■ **Work item**:
Where the line containing "R3N beside target K96 and E97." appears in the records below, begin there and output each line verbatim through the last line.

■ **Entries shown**:
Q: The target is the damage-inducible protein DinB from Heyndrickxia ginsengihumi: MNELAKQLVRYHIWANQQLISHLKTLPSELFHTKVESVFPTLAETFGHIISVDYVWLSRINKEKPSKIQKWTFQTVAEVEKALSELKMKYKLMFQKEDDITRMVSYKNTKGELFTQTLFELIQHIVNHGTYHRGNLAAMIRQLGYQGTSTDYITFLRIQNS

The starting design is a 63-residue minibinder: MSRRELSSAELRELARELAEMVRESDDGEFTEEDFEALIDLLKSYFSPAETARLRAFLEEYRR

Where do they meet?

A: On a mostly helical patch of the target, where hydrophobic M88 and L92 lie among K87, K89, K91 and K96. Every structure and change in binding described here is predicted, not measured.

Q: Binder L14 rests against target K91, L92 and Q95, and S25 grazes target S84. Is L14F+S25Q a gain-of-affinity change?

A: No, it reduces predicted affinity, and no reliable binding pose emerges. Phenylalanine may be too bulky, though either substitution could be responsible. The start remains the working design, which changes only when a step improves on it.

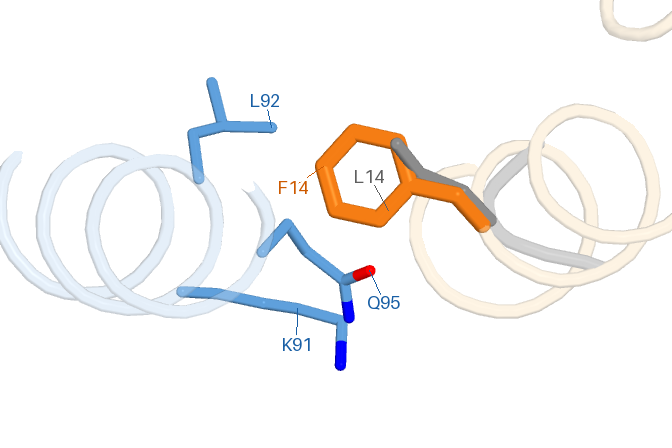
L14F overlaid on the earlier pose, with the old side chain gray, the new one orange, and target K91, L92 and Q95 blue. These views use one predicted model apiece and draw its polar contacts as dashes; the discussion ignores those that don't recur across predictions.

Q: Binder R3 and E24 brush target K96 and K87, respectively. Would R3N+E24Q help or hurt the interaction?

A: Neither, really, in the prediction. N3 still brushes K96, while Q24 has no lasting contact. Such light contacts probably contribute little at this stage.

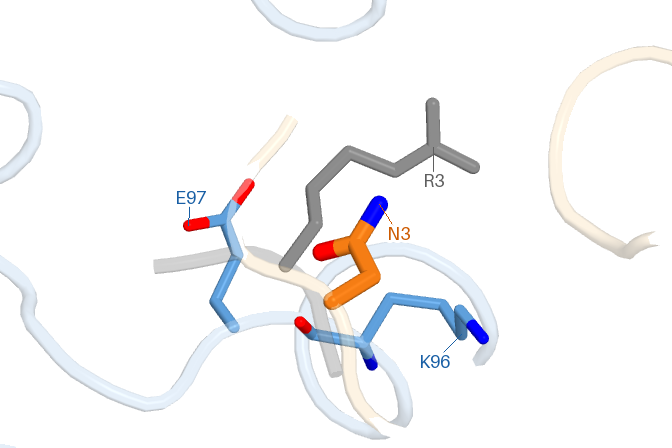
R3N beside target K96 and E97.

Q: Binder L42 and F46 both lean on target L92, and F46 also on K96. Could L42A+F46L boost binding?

■ **Response**:
R3N beside target K96 and E97.

Q: Binder L42 and F46 both lean on target L92, and F46 also on K96. Could L42A+F46L boost binding?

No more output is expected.